**WHAT THIS TASK INVOLVES**
For each line of the data below that contains "QVQLVESGGGLVQAGDSLRLACAASGIDFRRSSMGWFRQAPGKEREYIARIIIGIDLTYYADSVKGRYTISRDNAKNTAYLQMNSLKPEDTANYYCAAKRNWFFPFEEEDIDYWGQGTQVTVSS", return that line.

**EXCERPTED DATA**
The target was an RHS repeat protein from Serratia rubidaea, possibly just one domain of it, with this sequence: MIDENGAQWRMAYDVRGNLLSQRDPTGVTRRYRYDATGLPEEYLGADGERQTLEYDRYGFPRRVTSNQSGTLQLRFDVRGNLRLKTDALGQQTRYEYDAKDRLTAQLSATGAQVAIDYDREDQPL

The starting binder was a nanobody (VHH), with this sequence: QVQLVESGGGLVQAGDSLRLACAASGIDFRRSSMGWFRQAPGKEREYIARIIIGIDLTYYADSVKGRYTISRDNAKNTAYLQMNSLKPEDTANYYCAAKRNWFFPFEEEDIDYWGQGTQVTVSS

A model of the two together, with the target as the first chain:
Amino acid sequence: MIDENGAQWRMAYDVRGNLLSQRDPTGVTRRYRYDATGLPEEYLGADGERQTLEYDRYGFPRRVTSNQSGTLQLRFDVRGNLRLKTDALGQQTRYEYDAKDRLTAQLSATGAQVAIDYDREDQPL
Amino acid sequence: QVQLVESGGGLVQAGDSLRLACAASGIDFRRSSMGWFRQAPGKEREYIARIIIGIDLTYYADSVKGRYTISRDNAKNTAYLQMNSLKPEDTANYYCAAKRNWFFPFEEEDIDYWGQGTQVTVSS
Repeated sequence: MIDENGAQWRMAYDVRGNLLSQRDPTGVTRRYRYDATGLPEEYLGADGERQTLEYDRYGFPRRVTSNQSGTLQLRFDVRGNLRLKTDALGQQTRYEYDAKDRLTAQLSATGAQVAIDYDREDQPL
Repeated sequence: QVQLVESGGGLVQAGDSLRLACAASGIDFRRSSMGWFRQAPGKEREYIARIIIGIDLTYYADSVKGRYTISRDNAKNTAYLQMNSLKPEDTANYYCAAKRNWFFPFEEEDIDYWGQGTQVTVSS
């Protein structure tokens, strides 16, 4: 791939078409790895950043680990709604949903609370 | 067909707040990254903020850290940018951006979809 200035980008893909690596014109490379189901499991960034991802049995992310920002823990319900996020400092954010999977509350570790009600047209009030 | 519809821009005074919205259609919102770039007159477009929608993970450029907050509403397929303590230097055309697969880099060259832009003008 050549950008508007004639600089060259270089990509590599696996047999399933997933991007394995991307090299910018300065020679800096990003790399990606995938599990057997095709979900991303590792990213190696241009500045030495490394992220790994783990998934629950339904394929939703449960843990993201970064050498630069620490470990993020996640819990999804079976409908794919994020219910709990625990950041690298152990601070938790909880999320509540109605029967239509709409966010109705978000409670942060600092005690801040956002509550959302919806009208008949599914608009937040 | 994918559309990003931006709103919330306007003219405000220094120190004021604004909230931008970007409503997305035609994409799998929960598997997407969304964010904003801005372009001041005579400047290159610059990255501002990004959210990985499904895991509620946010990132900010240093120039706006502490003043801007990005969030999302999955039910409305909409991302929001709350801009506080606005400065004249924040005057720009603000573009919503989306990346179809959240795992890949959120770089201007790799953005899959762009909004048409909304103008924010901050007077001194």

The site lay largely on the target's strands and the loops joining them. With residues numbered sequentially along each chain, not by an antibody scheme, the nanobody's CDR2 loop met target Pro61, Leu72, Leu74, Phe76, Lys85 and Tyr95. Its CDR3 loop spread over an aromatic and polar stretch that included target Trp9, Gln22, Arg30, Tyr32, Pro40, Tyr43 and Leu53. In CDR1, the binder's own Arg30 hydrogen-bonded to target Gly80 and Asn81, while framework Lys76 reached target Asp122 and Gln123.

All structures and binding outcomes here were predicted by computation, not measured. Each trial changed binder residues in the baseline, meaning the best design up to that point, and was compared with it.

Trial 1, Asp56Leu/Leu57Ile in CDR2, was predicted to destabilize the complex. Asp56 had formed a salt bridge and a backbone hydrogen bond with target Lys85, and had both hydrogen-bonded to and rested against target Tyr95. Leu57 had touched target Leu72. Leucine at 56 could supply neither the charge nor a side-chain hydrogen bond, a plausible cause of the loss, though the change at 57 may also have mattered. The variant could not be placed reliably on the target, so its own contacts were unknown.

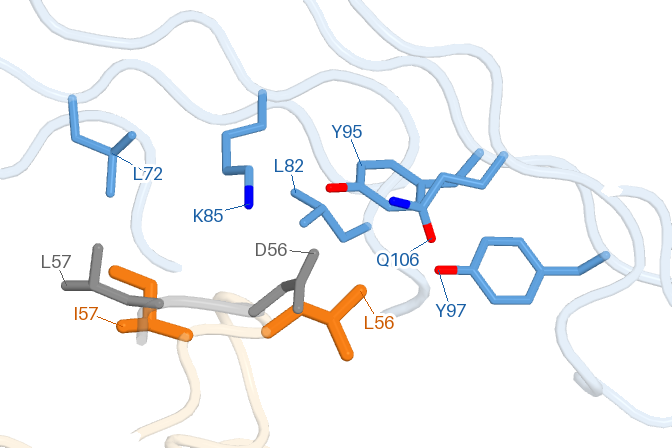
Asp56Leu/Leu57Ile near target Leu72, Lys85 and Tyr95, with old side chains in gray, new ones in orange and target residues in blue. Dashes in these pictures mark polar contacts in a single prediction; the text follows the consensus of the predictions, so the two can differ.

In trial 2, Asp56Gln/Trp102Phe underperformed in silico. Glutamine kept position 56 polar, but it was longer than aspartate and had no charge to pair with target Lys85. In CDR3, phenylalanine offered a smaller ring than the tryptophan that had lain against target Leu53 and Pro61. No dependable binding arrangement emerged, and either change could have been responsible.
--
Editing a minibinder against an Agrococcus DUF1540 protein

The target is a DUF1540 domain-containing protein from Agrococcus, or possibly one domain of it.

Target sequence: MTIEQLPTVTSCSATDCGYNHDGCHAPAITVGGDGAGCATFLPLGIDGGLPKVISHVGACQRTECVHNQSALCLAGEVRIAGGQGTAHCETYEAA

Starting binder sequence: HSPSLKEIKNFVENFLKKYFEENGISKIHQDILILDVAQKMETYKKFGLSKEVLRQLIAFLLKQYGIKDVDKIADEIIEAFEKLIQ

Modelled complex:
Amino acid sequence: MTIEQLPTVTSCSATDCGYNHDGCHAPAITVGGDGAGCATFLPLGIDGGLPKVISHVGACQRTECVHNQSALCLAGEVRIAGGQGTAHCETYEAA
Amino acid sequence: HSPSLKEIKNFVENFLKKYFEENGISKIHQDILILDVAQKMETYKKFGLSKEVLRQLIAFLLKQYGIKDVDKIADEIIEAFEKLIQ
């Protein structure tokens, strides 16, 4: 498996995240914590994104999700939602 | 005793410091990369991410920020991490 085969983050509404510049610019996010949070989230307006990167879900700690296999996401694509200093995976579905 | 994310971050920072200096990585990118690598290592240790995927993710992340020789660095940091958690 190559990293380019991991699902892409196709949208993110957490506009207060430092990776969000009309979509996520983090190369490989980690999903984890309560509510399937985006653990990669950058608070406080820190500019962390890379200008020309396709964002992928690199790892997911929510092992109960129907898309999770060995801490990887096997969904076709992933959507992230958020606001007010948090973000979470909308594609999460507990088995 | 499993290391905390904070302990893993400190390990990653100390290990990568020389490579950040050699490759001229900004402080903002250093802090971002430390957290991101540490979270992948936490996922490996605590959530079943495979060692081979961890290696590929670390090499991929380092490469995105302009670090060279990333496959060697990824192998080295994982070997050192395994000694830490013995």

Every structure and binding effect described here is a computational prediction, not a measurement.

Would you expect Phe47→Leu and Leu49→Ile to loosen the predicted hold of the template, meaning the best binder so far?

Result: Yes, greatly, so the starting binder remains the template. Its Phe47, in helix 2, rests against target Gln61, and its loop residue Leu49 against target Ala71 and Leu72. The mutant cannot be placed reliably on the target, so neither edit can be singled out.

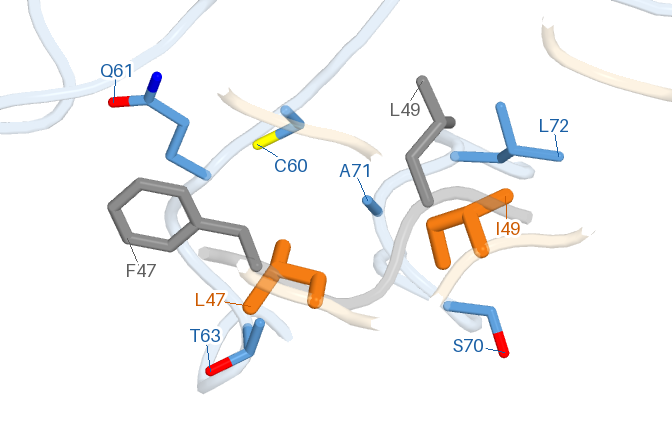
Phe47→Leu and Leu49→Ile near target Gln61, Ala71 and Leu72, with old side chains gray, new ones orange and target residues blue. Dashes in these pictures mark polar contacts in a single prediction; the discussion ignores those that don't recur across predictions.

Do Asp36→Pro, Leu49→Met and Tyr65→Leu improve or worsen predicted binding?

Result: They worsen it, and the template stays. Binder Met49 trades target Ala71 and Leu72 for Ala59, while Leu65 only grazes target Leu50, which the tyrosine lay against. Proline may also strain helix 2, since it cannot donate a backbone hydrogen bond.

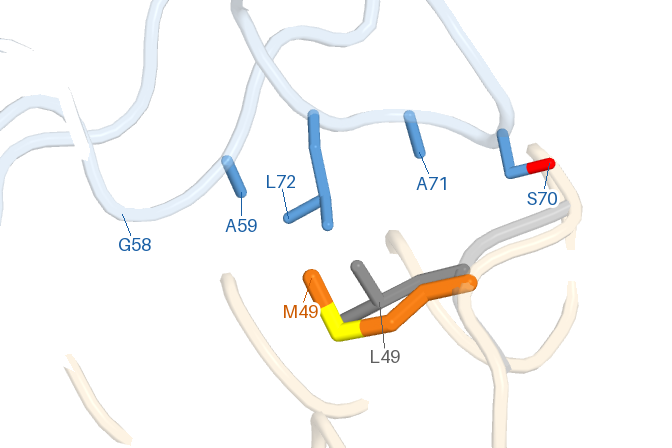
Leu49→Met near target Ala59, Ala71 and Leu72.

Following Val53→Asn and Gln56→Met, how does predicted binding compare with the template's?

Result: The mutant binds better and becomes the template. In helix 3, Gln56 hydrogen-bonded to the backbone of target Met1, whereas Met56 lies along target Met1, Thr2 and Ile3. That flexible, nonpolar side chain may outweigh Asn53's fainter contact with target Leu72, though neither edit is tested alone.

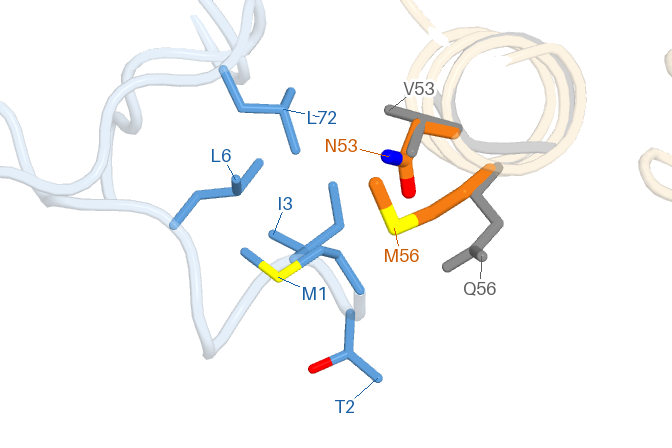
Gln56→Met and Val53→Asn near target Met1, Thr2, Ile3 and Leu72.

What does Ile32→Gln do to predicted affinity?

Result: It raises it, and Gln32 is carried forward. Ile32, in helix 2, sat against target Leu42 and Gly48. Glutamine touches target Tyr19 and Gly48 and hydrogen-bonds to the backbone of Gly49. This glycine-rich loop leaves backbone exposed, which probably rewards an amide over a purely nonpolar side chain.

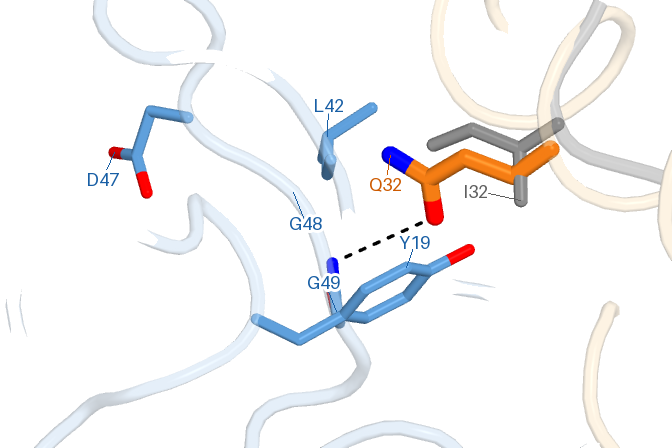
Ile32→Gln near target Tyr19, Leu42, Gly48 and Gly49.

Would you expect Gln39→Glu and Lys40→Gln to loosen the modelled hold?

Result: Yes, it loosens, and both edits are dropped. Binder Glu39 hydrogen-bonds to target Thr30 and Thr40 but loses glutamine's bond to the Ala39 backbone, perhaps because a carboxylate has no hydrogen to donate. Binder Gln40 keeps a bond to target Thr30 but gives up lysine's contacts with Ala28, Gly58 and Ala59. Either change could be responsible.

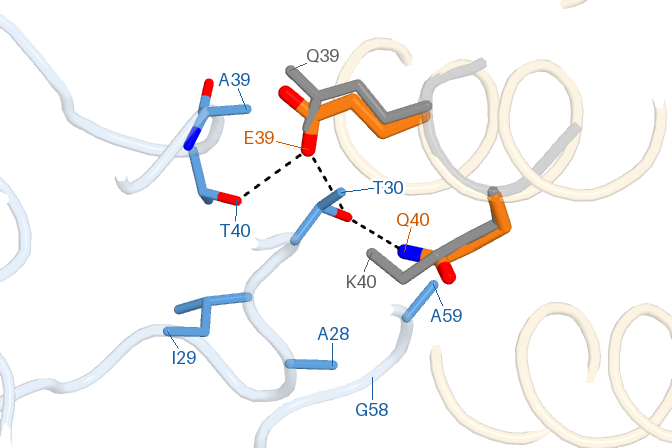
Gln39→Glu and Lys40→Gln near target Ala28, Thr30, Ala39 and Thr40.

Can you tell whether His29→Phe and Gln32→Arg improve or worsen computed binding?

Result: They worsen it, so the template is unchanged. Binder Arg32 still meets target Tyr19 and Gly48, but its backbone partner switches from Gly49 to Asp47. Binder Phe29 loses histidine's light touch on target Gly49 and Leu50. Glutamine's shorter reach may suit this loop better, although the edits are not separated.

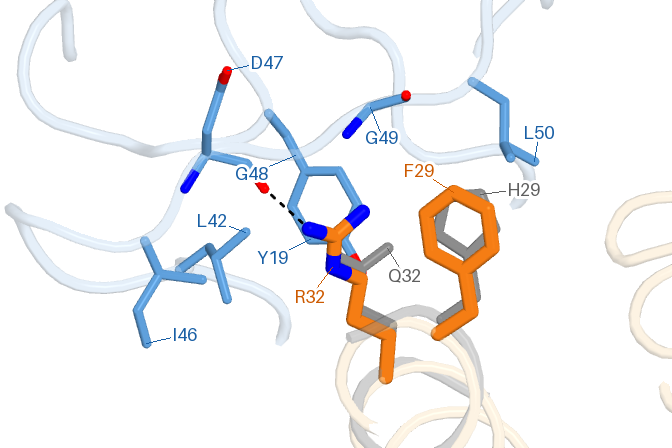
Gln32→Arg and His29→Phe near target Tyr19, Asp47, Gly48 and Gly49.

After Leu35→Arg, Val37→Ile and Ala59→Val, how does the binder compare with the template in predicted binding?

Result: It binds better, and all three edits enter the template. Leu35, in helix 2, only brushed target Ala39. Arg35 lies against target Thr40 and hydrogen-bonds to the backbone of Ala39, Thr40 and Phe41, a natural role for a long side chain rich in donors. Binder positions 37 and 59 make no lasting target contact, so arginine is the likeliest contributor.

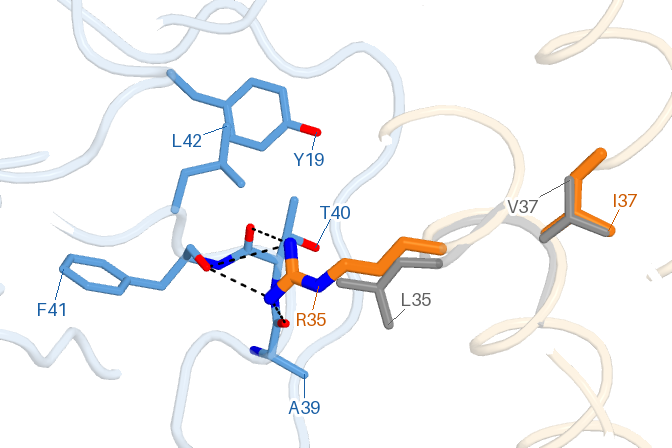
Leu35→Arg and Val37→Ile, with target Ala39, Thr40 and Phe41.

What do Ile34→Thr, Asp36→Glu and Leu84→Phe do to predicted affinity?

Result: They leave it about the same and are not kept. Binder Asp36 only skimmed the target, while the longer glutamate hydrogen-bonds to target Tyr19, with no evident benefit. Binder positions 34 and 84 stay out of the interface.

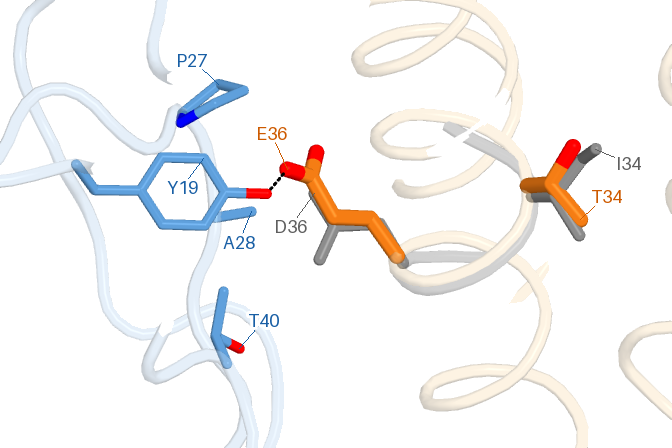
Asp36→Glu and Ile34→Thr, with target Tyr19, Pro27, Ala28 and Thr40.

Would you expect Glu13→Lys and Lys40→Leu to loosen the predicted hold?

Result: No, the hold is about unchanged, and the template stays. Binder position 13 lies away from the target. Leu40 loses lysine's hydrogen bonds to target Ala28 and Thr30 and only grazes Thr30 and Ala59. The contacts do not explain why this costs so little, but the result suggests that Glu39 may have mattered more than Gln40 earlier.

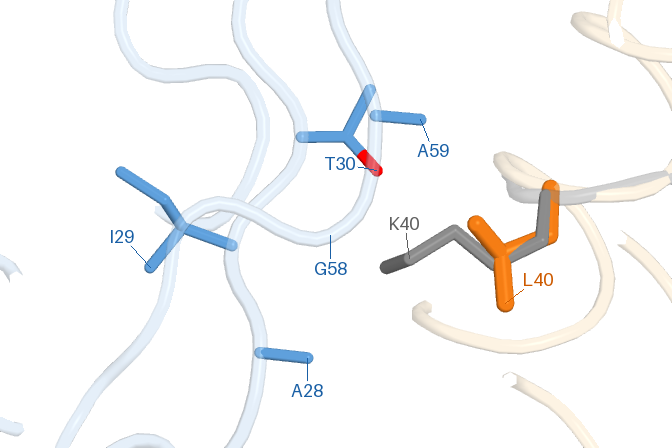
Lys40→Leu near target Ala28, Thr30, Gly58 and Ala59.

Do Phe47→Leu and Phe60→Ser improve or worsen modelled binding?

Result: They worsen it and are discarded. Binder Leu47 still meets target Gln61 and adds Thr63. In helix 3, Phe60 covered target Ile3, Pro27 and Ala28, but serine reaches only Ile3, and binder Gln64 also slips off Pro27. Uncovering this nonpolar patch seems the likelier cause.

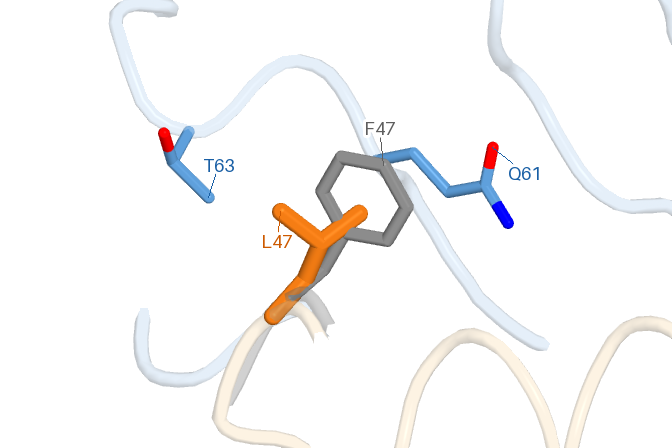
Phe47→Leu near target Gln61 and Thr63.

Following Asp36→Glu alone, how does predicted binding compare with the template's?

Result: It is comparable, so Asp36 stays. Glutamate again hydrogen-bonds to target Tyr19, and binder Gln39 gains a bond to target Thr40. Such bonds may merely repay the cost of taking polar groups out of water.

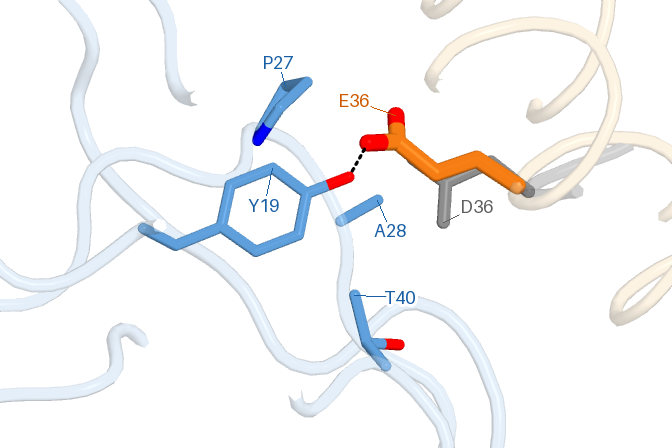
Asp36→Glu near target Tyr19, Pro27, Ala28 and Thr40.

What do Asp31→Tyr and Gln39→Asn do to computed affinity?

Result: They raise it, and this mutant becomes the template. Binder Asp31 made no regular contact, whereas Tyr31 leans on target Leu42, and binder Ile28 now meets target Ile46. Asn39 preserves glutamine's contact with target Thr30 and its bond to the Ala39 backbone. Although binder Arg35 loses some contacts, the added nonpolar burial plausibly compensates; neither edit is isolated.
* * *
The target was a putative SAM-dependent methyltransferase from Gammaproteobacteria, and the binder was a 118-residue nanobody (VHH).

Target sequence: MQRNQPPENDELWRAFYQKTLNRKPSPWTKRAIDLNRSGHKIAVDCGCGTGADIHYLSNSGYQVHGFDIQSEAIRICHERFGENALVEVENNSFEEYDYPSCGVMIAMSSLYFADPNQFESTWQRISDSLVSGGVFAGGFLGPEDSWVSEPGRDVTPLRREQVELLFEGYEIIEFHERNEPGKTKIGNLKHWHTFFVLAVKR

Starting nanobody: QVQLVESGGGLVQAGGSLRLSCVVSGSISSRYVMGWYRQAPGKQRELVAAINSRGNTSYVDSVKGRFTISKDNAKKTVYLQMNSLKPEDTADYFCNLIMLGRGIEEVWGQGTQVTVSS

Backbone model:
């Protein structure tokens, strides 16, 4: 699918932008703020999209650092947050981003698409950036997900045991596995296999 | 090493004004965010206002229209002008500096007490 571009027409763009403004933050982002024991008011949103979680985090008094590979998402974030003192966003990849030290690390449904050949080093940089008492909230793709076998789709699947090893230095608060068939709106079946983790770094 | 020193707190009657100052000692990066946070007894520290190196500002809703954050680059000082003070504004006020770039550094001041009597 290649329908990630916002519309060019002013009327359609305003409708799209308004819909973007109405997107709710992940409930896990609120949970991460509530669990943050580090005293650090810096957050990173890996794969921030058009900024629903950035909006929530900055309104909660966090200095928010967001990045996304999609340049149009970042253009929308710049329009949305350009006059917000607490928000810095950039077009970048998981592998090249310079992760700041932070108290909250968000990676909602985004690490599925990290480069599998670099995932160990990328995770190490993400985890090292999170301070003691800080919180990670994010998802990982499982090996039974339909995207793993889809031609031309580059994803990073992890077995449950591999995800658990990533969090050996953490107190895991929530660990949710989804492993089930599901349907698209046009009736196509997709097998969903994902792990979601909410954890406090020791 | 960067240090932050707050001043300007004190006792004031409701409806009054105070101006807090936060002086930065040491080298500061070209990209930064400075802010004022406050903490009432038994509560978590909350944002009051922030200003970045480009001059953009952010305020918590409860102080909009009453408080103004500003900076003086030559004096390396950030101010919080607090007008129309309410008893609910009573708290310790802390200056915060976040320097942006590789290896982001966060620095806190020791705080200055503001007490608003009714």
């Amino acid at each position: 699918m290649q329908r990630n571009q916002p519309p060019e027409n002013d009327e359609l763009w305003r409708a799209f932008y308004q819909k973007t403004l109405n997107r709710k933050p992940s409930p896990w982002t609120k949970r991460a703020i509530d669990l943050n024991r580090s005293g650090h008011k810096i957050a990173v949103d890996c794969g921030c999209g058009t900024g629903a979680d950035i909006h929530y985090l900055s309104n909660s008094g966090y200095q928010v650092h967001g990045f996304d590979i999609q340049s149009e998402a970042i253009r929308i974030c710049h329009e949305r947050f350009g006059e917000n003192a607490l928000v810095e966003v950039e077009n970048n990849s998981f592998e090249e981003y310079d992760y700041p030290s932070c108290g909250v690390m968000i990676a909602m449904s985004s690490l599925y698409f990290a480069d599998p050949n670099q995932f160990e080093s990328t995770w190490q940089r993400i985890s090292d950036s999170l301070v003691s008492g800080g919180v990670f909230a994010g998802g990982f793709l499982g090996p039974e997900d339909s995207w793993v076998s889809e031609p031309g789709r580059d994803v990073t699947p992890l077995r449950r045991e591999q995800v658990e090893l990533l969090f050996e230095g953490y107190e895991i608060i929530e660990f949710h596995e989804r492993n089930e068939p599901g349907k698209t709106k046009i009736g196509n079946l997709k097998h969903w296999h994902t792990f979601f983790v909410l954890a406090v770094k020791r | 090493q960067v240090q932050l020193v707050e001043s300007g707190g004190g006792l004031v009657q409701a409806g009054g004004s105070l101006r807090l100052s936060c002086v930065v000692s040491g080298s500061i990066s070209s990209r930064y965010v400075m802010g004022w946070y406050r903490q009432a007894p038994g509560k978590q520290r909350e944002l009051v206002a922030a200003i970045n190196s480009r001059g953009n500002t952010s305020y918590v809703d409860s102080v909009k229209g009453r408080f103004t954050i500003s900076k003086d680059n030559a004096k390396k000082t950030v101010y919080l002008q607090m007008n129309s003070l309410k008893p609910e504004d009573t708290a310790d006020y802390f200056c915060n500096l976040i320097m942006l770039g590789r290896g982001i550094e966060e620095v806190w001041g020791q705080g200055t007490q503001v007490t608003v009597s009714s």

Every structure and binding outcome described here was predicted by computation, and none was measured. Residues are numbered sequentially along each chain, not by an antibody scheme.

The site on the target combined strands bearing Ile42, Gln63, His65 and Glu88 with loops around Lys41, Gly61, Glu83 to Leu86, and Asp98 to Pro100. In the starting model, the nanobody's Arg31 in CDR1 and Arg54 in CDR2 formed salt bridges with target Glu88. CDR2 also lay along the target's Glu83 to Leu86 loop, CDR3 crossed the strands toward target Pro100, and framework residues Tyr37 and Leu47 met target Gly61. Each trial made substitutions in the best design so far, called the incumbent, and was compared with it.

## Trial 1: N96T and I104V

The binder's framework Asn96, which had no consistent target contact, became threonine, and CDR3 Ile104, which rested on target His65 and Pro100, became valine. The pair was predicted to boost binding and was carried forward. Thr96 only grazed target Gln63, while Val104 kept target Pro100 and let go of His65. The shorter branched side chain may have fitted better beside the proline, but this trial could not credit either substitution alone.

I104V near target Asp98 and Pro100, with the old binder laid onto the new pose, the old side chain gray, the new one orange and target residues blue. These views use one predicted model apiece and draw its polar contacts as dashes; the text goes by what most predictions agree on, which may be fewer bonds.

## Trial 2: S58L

**TASK ANSWER**
The starting binder was a nanobody (VHH), with this sequence: QVQLVESGGGLVQAGDSLRLACAASGIDFRRSSMGWFRQAPGKEREYIARIIIGIDLTYYADSVKGRYTISRDNAKNTAYLQMNSLKPEDTANYYCAAKRNWFFPFEEEDIDYWGQGTQVTVSS
Amino acid sequence: QVQLVESGGGLVQAGDSLRLACAASGIDFRRSSMGWFRQAPGKEREYIARIIIGIDLTYYADSVKGRYTISRDNAKNTAYLQMNSLKPEDTANYYCAAKRNWFFPFEEEDIDYWGQGTQVTVSS
Repeated sequence: QVQLVESGGGLVQAGDSLRLACAASGIDFRRSSMGWFRQAPGKEREYIARIIIGIDLTYYADSVKGRYTISRDNAKNTAYLQMNSLKPEDTANYYCAAKRNWFFPFEEEDIDYWGQGTQVTVSS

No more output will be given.